An infantryman, minding his own business.

Figure 5.

The foot soldiers take the brunt of the fighting and are often called on for suicide missions (just like real life.) They have a fight power of one and a move ability of one times the die. They only have an attack range of one so they cannot fight across water but can move across water with the same restrictions as calvary. Each player starts with 15.


Terrain

Plains and Roads

A road through the plains.

Figure 6.

These two areas allow moves at the regular one times the move value. Roads are simply fast paths through the forest; where there is no forest, there is no difference between roads and plains. Do be aware of the subtle turns in the roads as you may not find out you landed in forest until it is too late. Bridges are the same as roads but be aware they were designed to slow down galloping horses. (The hummocky areas next to the rivers are in fact plains, and the hummocks are used to show they are different from adjoining forest.)


Forest

A forest.

Figure 7.

Rate of movement in the forest areas is 1/2 times normal, but only when you STARTED on forest. That means crossing forest from a start on road or plains still gives the move ability of road/plains.


Water

Rivers and the bay of a lake.

Figure 8.

The rivers and lake on the board are barriers to captains and artillary (except for bridges and rafts). No piece can land on water but calvary and infantry may be able to cross it. Water slows down travel and weakens the fighting power of calvary.


Walls

Brick walls.

Figure 9.

Walls are barriers to all pieces, but can be broken down by artillary fighting them with a six die. No piece can fight across a wall, no matter the normal range.


Rafts

A raft.

Figure 10.

The two rafts provide quick transport across the lake. All you have to do is move to them and you will be on your merry way. Note that the raft will stay on the other side until you get off and you or your opponant again moves back on to them. Moving from a raft is 1/2 times normal (same as forest.)


Rules and Miscellanea

When you fight, the computer will role the opponents defense die, announce the winner and display the score. A little practice with the scoring will give you a feel for fighting ability.

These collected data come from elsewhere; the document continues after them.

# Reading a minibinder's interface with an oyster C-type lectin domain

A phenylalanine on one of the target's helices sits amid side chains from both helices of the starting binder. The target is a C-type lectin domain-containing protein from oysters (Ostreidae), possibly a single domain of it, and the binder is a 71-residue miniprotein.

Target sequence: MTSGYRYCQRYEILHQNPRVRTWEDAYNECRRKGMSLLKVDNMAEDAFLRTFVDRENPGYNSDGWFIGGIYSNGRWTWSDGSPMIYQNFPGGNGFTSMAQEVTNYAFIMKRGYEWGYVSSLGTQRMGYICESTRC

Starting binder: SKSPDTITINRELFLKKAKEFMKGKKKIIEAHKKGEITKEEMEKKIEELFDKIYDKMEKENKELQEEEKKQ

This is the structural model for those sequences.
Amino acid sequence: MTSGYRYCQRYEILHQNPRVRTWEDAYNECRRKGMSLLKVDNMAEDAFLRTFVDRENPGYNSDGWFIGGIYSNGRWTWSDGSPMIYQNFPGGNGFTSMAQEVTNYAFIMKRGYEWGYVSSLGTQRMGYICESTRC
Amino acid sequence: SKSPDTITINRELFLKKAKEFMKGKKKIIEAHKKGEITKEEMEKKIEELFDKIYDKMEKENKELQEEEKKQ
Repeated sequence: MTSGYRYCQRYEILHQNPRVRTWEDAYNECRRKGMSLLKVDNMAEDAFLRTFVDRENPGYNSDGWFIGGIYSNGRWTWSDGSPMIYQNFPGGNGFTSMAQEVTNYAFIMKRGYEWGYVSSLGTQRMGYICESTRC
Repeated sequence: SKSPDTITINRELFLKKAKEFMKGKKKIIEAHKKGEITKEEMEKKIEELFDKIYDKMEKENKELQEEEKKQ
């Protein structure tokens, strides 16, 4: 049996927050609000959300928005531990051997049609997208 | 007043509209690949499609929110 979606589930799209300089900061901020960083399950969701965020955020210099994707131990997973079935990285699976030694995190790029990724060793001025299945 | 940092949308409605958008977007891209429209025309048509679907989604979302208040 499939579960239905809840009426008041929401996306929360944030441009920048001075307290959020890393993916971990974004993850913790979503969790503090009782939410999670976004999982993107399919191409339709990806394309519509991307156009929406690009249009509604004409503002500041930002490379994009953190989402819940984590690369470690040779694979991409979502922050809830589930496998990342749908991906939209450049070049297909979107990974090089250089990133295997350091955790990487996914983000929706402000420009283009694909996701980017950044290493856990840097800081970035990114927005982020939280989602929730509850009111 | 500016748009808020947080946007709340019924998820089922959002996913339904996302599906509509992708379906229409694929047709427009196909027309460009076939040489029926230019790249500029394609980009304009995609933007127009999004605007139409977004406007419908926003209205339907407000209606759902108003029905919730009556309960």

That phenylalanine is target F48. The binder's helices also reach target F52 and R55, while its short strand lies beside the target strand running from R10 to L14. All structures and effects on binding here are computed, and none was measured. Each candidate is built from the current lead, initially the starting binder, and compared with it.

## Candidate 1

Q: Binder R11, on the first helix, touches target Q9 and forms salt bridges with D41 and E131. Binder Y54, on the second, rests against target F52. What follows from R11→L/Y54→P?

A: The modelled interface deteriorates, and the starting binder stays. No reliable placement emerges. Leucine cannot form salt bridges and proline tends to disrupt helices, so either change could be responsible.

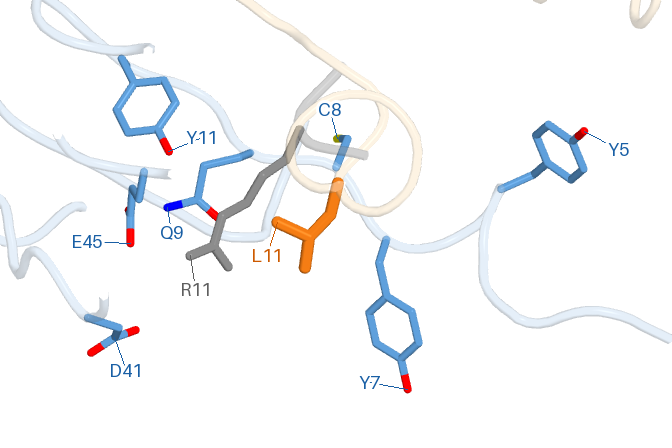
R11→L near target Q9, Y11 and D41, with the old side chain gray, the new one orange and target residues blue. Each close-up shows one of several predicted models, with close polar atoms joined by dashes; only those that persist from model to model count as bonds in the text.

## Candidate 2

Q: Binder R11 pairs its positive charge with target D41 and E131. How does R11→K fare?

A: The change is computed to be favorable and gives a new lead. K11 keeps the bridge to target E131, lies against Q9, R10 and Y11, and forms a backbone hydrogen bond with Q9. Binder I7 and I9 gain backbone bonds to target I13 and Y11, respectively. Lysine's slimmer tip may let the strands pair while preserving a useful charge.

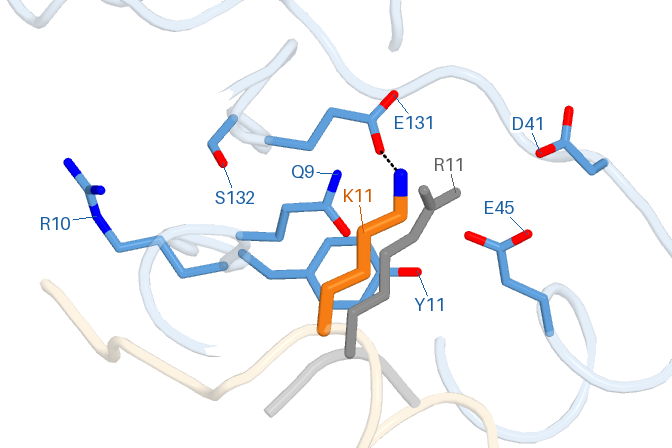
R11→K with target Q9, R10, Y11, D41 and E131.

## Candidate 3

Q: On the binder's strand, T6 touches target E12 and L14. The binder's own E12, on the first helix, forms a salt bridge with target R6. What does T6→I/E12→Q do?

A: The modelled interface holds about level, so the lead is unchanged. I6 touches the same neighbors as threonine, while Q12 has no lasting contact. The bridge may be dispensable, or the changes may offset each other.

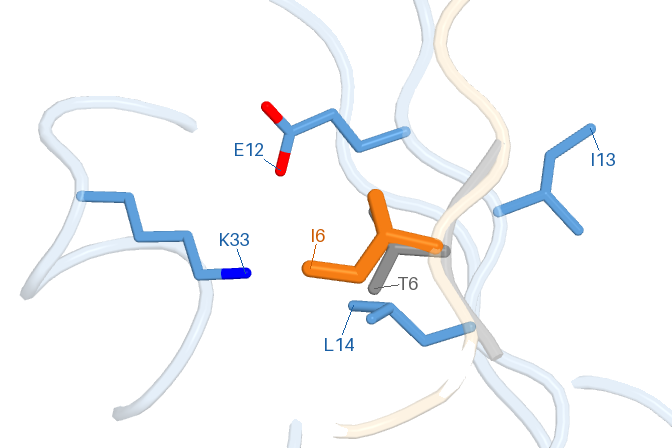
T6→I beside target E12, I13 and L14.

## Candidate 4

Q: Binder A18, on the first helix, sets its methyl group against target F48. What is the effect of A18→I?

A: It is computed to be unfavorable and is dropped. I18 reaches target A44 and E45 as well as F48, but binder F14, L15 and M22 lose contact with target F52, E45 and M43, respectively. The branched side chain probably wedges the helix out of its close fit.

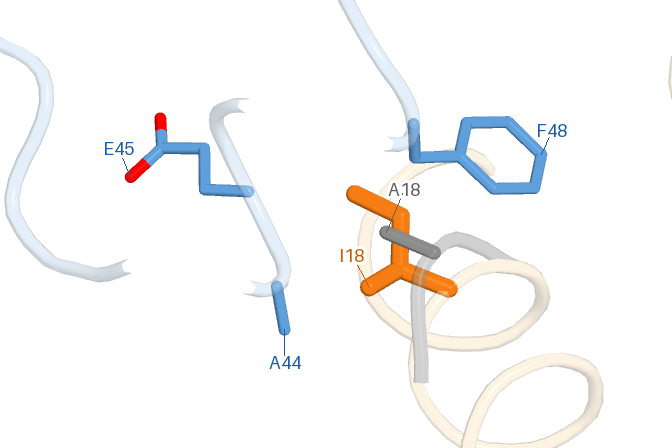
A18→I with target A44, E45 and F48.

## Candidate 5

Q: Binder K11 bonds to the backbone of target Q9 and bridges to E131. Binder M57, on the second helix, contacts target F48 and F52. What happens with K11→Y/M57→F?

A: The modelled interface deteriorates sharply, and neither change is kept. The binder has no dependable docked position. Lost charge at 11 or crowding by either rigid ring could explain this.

No piece can move past an enemy piece if the path (determined by the computer of course) would land on the location of the enemy piece.

Also, captains and cavalry cannot fight a piece if the path to that piece is blocked by an enemy piece. This is not true for artillery because cannonballs fly through the air, remember? Infantry can fight only one square away, anyway.

Once you have chosen a die you must use it; you must use it to either attack an enemy piece or move one of your own.

After the game has progressed you may occasionally receive reinforcement army pieces arriving near where your pieces started (west or east roads.)

Well that's about it. Don't forget that you must be right next to a captain to fight it.


A Caveat

Since the computer is calculating your route of travel across the board you may find that some moves that look ok will be denied. All I can say is you can't argue with the umpire. However, I can give the umpire a lobotomy so forward your suggestions.


Disclaimer

This game was written by a pacifist. Any references to real armies, guns, bullets, and killing is purely coincidental to the goal of producing a fun game. While one person can play ARMY it is much more fun with two real live humans. My six-year old loves to ride the rafts and shoot cannons at walls. I think games should be social, most computer arcade games leave me dry.


Copying This Manual

Permission is granted to copy, distribute and/or modify this document under the terms of the GNU Free Documentation License (GFDL), Version 1.1 or any later version published by the Free Software Foundation with no Invariant Sections, no Front-Cover Texts, and no Back-Cover Texts. You can find a copy of the GFDL at this link or in the file COPYING-DOCS distributed with this manual.

This manual is part of a collection of GNOME manuals distributed under the GFDL. If you want to distribute this manual separately from the collection, you can do so by adding a copy of the license to the manual, as described in section 6 of the license.